*** Supplied data ***

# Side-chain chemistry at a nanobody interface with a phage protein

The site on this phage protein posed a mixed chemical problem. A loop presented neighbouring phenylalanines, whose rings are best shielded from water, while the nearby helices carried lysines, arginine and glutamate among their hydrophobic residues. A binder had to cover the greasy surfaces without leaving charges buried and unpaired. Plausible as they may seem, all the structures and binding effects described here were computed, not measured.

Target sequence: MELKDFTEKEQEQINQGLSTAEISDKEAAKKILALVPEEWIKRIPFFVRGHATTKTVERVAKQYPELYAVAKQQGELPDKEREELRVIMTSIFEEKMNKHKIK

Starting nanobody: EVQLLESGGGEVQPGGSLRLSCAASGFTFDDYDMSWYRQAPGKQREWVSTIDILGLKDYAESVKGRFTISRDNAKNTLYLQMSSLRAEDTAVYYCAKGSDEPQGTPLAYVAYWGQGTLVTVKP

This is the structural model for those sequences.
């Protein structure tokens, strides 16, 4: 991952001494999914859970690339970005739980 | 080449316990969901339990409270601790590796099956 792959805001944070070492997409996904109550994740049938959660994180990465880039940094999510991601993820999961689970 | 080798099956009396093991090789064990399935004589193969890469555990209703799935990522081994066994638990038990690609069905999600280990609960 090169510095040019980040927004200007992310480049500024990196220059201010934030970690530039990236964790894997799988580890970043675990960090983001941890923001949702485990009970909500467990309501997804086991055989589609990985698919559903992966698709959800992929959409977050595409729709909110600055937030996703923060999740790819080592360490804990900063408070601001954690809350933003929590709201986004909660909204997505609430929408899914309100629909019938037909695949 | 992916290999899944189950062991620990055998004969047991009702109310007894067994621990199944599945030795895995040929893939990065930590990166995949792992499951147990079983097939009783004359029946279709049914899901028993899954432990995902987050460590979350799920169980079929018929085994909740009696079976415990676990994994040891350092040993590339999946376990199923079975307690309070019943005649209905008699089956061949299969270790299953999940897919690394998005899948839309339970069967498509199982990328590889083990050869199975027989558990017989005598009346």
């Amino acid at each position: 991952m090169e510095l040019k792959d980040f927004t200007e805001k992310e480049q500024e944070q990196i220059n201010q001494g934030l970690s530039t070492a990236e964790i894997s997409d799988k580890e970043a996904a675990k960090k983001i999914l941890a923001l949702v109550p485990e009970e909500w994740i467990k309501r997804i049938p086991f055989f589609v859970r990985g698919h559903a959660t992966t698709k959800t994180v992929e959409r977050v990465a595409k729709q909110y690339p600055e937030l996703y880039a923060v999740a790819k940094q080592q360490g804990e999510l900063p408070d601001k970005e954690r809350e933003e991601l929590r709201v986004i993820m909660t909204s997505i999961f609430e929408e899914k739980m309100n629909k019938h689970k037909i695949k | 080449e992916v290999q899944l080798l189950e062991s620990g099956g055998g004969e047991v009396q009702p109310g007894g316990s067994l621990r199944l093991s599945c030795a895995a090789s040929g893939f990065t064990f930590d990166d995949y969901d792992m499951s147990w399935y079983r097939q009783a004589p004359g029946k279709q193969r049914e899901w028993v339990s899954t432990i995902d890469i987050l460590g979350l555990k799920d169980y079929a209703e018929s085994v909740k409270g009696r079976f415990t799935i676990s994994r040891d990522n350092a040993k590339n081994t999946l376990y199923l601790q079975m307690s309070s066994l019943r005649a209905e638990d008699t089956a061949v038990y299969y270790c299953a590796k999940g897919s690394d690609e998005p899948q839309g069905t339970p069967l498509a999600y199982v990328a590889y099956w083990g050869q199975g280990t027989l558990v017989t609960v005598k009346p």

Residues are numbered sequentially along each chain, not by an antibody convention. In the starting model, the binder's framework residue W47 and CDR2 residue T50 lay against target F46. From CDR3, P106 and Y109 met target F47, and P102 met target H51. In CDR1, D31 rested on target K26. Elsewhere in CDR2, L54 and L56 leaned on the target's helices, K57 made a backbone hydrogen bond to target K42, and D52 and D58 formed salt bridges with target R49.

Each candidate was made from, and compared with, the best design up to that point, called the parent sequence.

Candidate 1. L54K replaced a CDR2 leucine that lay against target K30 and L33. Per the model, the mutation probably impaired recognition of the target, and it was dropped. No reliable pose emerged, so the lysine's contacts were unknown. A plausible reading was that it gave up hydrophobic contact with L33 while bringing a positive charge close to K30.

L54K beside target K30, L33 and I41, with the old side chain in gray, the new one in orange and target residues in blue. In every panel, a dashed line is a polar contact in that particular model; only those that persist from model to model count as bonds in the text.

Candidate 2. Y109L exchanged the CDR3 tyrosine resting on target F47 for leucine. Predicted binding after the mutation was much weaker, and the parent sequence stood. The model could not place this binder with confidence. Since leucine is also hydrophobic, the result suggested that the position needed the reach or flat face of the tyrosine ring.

*** End of Supplied data ***

Check each line of the data above for the word "those" and say how many lines contain it, giving nothing besides the number.

2